生理学研究所の榎木亮介准教授が「体内時計と冬眠のひみつ」というタイトルで、生き物が、地球という環境に適応するために備えている驚きの能力と、そのしくみを紹介する講演を行った。聴衆は例年、小学生も多いため、画像をふんだんに使用し、分かりやすい説明を心掛けた。また、講演後には、岡崎高校・岡崎北高校生による科学工作ワークショップや岡崎市保健所による展示を行い、参加者の幅広い科学的興味に応えた。

▲ 講演
▲ 高校生による科学工作ワークショップ

参加者の反応

参加者のうち、約6割からアンケートの回答を得た。アンケート回答者のうち、参加者の年齢層は、約47%が20歳代以下という若年層であり、次いで多いのが40歳代であった。
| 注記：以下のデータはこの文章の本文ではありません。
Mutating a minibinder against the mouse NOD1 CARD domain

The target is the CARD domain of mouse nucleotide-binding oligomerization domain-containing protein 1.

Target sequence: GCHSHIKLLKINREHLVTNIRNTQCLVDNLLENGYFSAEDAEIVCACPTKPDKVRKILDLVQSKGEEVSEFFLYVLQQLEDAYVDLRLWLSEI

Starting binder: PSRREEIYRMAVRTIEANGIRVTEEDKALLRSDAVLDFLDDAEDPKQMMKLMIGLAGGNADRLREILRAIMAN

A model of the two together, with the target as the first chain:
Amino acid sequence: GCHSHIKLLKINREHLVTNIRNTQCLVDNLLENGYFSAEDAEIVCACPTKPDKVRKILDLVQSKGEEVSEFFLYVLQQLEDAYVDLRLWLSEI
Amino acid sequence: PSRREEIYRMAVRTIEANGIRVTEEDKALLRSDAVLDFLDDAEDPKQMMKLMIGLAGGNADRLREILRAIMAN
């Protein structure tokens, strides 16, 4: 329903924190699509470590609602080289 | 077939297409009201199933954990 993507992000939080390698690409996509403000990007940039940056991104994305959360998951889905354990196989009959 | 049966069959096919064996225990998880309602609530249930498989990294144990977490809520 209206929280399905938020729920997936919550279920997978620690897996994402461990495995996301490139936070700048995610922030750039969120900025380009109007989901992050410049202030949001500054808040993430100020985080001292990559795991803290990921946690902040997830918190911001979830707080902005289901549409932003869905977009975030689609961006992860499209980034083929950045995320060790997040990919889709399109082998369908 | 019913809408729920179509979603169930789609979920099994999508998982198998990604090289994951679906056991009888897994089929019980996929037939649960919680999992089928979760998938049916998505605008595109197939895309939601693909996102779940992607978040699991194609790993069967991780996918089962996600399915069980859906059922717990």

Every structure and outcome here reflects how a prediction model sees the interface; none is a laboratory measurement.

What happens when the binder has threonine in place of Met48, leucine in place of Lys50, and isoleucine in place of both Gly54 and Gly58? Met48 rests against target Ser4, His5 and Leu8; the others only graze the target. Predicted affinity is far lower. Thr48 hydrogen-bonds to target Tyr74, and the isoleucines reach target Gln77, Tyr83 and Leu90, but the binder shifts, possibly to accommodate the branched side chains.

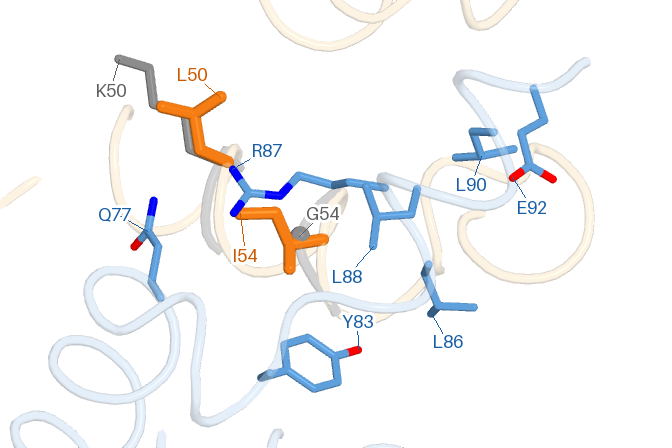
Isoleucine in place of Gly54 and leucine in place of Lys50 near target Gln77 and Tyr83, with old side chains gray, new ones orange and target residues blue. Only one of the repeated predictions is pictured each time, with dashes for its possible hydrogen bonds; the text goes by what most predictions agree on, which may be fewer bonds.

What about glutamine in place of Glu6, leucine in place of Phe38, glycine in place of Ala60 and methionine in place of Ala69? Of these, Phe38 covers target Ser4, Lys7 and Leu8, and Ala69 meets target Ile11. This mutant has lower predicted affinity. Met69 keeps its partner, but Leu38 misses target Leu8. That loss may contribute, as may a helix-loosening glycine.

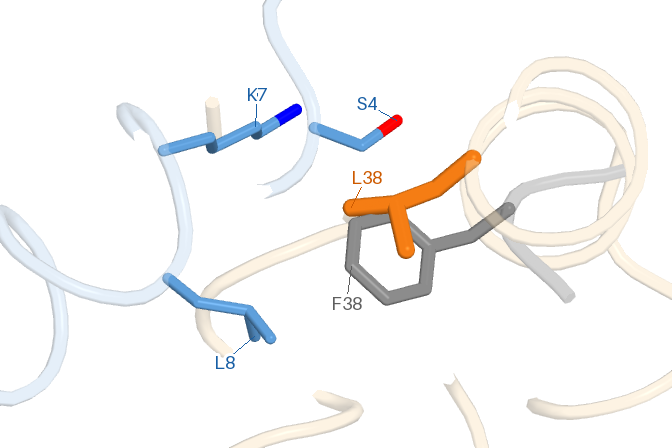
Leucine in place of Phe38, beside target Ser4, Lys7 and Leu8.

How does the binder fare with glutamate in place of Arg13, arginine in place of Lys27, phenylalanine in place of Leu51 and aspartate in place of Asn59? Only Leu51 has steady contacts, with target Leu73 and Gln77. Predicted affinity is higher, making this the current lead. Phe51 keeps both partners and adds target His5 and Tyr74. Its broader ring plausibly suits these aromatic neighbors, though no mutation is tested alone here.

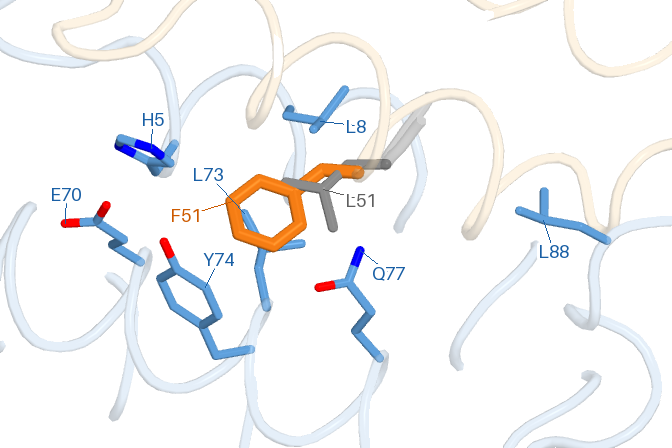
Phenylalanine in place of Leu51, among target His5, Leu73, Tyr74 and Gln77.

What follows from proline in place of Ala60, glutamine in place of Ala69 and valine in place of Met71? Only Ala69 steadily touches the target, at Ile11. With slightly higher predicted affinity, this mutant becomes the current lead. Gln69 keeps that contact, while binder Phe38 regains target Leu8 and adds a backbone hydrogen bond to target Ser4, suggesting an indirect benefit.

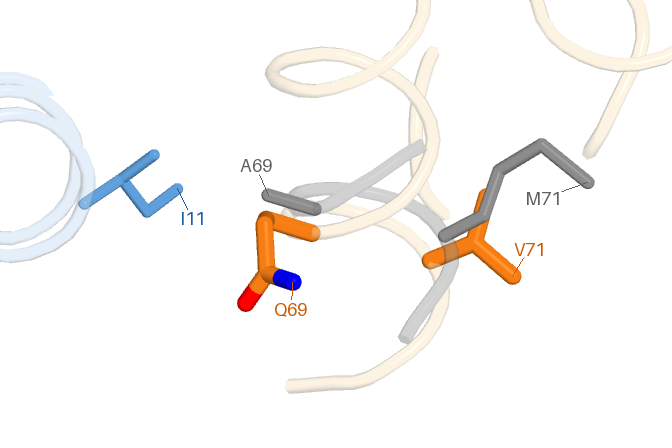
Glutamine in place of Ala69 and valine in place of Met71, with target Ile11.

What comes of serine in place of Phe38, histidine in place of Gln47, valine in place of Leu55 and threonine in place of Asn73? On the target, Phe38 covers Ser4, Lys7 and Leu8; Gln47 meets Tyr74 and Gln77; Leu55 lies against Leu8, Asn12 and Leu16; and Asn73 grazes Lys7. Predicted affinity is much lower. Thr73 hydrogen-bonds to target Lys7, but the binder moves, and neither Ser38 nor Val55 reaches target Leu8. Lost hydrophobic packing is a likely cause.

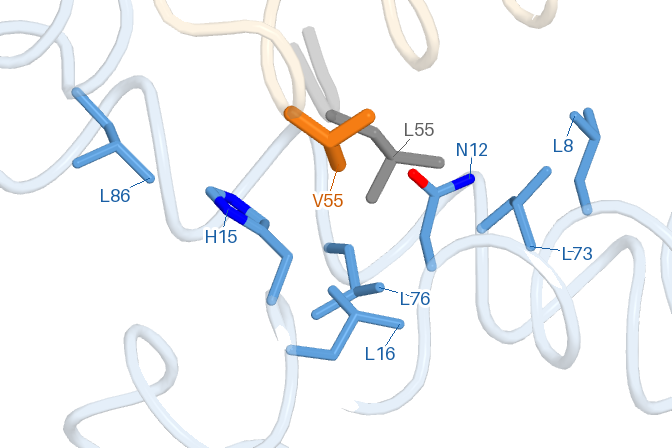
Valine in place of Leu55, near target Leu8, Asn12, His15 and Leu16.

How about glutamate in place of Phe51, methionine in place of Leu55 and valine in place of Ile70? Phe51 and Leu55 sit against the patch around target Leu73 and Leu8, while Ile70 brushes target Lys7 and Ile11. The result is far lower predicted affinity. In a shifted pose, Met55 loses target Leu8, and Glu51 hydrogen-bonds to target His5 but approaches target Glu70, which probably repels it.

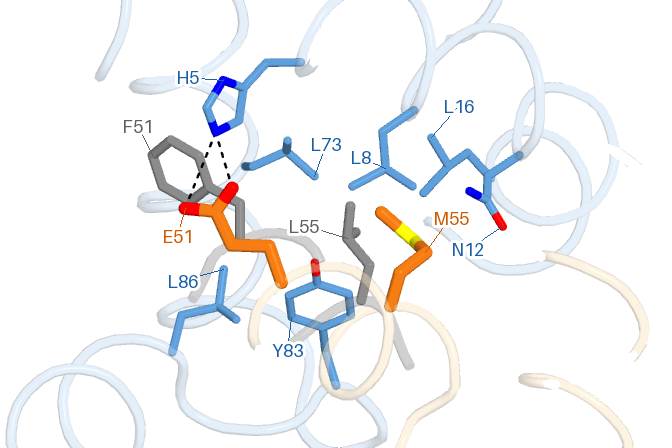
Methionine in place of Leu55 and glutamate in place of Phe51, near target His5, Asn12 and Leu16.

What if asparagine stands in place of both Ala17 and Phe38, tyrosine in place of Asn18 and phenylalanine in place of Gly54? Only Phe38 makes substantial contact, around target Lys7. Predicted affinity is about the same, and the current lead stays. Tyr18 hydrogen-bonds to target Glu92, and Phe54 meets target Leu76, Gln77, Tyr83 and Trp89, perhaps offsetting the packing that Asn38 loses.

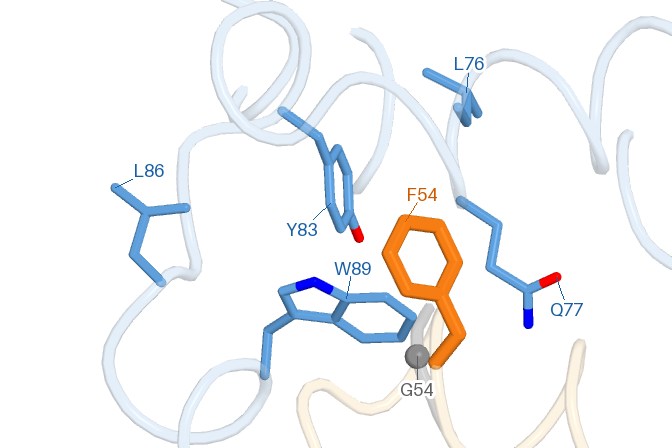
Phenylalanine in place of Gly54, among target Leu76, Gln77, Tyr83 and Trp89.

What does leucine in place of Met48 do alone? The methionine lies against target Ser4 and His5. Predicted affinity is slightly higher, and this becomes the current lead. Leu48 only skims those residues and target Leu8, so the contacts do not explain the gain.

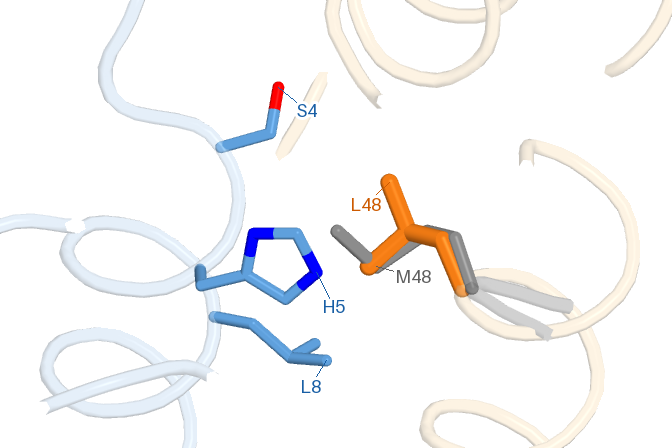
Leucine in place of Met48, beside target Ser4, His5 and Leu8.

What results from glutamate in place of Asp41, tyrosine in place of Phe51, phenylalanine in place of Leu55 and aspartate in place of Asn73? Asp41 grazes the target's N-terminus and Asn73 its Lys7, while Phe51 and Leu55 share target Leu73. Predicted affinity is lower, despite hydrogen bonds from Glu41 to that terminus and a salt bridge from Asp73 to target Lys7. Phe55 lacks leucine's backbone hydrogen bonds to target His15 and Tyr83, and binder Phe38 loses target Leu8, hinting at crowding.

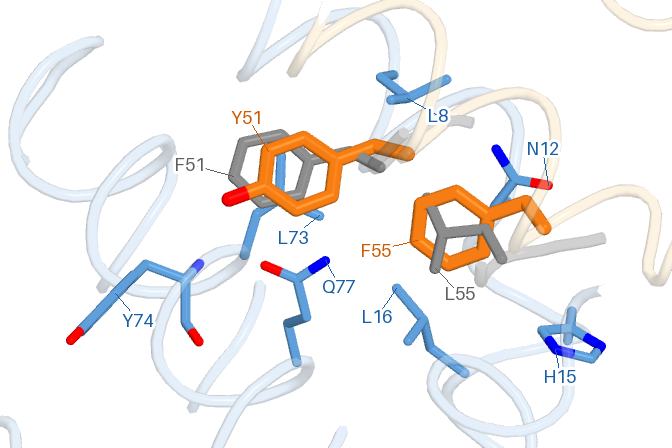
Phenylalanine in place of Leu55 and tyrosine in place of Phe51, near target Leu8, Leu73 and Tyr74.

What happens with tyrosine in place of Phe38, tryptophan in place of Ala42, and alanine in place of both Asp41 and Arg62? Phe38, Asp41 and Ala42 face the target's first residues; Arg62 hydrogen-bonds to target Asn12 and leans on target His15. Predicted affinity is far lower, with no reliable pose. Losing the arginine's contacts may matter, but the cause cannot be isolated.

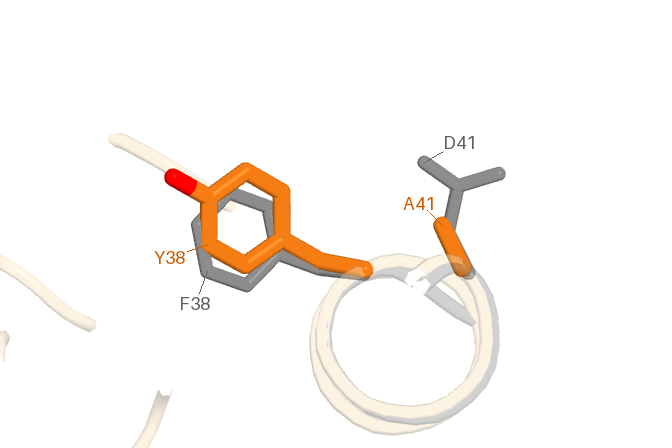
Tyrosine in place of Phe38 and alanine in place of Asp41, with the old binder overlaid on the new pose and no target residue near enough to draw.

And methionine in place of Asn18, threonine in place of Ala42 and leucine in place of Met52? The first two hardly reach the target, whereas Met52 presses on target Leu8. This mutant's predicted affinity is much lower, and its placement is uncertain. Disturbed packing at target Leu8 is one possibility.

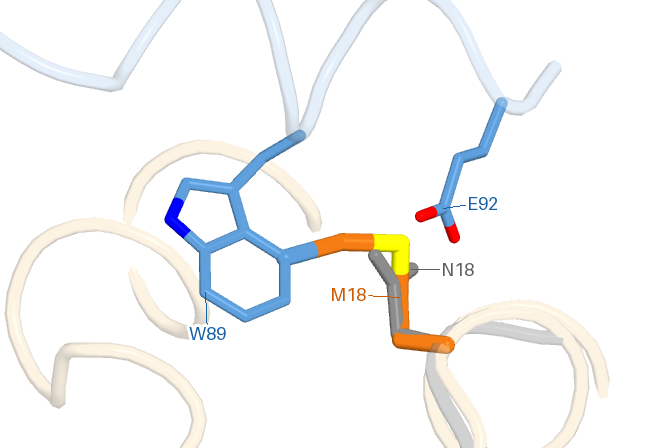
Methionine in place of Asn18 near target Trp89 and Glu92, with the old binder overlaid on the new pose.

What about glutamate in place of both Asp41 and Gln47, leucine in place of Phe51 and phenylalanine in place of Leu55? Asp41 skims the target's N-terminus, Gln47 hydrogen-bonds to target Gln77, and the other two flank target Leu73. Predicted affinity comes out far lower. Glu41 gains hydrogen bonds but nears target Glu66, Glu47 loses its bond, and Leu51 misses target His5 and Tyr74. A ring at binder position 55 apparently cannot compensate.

また満足度に関する回答では、講演については約89%が「大変良い」「良い」と回答しており、「不満」は0%であった。スライドが分かりやすく、講演が大変面白かったというコメントが多数寄せられた。高校生によるワークショップについても91%が「大変良い」「良い」と回答していたことから、大変満足度の高いイベントであったといえる。

開催者の総括

冬眠や概日リズムという、比較的身近な内容ではあるが、夏でも冬眠する動物がいる、など意外な内容も多く、アンケートも大変好評だったことから、参加者の科学的好奇心は十分に満たされたと考えられる。興味深い事例の紹介だけでなく、脳内メカニズムについても十分な解説があり、若年層に向けた脳科学の啓蒙に役立ったといえる。イベント当日は岡崎市内で別の大型イベントがあったため、参加者数の大幅減少が予想されたが、十分に参加者が集まり、会場は活気にあふれていた。毎年非常に人気の市民講座であるため、来年度も続けていきたいと考えている。